New breakthrough in brain-computer interface!

Imagine being able to control a robotic arm to grab, move, and put down objects just by "thinking" — it sounds like something out of a sci-fi movie, but now scientists at the University of California, San Francisco have turned this dream a reality.

In a study published in the journal Cell, researchers successfully helped a paralyzed man achieve precise control of a robotic arm through a device called a brain-computer interface (BCI), and this device worked stably for seven months without frequent adjustments!

Fig. 1. Recordings from electrocorticography brain-computer interface (BCI) in tetraplegic participants find mesoscale representational stability and plasticity with neurofeedback that allows for longterm neuroprosthetic control of a robotic arm and hand (Natraj, Nikhilesh, et al. 2025).

The "Evolution" of Brain-Computer Interface

Brain-computer interface is not a new concept, but previous devices usually only work for one or two days before needing to be recalibrated. The breakthrough of this new study is that it combines an artificial intelligence (AI) model that can adapt to small changes in brain activity, so that it can work stably for a long time.

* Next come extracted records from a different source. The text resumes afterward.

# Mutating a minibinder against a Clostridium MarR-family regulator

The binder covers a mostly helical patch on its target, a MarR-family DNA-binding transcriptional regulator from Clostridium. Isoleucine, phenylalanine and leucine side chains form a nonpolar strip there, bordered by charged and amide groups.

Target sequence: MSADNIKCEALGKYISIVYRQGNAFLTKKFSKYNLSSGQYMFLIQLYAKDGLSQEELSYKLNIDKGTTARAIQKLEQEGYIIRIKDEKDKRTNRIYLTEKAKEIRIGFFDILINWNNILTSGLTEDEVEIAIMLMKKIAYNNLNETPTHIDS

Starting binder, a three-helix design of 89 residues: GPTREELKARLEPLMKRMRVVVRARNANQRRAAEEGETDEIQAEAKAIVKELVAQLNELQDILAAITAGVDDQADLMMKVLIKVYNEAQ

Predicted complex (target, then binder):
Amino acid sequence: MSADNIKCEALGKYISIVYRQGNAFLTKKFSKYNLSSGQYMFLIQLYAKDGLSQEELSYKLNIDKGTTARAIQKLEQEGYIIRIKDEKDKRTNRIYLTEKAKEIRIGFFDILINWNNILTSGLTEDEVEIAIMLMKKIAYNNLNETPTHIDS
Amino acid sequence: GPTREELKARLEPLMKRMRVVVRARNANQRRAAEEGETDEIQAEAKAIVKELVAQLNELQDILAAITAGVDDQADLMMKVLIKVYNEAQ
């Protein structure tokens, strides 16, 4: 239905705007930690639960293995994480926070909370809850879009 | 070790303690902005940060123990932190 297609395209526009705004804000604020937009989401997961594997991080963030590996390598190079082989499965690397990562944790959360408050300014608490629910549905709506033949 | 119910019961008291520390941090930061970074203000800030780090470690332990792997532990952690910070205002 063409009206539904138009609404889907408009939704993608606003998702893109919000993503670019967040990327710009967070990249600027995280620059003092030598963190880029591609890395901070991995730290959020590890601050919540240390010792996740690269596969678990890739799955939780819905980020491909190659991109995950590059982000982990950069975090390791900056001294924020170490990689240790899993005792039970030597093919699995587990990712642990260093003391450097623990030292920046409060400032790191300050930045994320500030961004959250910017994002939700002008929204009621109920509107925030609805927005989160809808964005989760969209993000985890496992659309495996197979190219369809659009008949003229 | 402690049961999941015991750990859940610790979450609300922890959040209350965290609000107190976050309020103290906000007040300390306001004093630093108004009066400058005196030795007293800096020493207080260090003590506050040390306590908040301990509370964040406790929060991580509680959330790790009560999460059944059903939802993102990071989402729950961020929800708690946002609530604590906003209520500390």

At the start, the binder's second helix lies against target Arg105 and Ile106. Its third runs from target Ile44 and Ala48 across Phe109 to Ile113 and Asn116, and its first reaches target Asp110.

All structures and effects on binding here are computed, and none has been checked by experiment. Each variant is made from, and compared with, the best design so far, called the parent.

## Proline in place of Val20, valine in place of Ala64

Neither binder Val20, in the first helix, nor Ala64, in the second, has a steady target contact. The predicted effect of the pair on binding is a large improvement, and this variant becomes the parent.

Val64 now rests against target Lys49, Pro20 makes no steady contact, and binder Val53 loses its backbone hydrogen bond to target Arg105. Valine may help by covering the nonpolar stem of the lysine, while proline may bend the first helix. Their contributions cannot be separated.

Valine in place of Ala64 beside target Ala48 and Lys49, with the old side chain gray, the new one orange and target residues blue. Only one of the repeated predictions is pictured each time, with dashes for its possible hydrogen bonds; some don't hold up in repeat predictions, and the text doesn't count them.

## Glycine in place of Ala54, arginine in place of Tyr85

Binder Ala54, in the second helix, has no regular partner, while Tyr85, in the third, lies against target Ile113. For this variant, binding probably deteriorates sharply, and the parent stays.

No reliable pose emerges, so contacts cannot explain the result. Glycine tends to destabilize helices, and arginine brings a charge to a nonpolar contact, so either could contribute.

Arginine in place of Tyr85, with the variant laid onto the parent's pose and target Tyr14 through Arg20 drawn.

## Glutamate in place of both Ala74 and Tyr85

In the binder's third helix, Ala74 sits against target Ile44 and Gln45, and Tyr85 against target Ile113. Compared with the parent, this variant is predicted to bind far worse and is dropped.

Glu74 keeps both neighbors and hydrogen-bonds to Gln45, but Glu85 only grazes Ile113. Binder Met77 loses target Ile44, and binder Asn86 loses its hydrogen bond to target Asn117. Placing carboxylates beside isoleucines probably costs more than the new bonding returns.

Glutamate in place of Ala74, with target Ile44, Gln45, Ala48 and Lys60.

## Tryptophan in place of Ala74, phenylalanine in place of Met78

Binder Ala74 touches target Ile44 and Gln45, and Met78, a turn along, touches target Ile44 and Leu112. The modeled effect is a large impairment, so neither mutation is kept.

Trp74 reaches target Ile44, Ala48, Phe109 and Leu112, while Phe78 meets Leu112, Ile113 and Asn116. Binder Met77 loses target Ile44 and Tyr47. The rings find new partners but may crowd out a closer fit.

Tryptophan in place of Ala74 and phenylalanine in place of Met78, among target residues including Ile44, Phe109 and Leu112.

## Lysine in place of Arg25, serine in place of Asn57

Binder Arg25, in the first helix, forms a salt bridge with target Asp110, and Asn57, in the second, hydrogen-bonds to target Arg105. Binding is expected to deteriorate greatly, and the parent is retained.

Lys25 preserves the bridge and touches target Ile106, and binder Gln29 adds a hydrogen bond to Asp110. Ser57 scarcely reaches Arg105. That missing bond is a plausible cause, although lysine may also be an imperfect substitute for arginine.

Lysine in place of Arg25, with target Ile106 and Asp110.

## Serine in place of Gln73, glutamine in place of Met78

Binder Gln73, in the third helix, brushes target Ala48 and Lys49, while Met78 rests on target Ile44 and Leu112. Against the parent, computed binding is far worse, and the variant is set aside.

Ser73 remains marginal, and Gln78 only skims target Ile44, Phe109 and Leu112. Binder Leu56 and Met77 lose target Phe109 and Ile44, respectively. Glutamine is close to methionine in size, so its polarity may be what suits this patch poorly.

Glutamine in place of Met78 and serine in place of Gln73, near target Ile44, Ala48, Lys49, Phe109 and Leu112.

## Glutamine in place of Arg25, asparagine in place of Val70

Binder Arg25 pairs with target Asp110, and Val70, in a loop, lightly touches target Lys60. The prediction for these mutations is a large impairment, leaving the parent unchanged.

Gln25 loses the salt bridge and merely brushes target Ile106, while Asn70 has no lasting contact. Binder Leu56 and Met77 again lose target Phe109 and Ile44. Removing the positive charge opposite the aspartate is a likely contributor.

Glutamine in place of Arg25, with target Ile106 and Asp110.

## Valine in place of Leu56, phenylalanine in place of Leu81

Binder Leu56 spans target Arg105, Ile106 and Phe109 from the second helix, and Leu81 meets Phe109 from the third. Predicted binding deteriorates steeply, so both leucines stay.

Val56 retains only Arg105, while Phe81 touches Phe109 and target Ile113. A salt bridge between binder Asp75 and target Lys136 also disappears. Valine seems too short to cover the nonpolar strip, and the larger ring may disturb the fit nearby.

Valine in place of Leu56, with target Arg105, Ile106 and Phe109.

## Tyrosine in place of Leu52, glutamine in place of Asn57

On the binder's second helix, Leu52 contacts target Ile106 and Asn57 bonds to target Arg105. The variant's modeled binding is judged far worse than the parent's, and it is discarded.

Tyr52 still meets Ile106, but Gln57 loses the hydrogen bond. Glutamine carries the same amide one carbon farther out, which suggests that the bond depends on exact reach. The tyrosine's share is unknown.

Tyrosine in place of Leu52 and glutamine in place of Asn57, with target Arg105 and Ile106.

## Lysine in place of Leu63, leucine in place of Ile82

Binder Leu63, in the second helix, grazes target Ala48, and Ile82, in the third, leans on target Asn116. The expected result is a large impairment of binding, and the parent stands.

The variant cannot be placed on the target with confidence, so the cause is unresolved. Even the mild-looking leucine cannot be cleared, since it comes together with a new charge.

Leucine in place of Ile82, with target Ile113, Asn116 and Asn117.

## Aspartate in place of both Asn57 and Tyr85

"The fusion of learning between humans and AI is the next stage of brain-computer interfaces," explained by Dr. Karunesh Ganguly, lead author of the study and professor of neurology at the University of California, San Francisco. "It's the key to our ability to achieve complex, lifelike functionality."

From "Imagination" to "Action"

The participant in this study was a man who was paralyzed by a stroke a few years ago and could not speak or move. The research team implanted tiny sensors on the surface of his brain to detect brain activity when he imagined moving. Although he could not actually move his body, his brain still produced corresponding signals when he imagined himself doing the action.

Ganguly's team found that although the shape of the patterns in the brain that represent specific actions remains the same, their positions change slightly every day. By allowing the AI ​​model to learn these changes, the researchers succeeded in making the device operate stably for several months without frequent adjustments.

"Training" From Virtual to Real

In order to get the participant to better control the robotic arm, the researchers first had him practice in a virtual environment. Through feedback from the virtual robotic arm, he gradually mastered how to accurately control the action through "thoughts". He then transferred this skill to the real robotic arm.

After a period of practice, the participant was not only able to pick up blocks, turn and move them with the robotic arm, but also complete more complex tasks, such as opening a cabinet, taking out a cup and lifting it to a water dispenser. A few months later, he was still able to continue to control the robotic arm after just 15 minutes of "adjustment."

Hope For the Future

Ganguly's team is currently improving the artificial intelligence model to make the robotic arm's movements faster and smoother. They also plan to test this brain-computer interface device in a home environment. For paralyzed patients, being able to independently complete basic life tasks such as drinking water or eating will greatly improve their quality of life.

Dr. Ganguly said: "This study shows that brain-computer interface technology has taken an important step. We believe that in the future this technology will help more paralyzed patients regain the ability to live independently."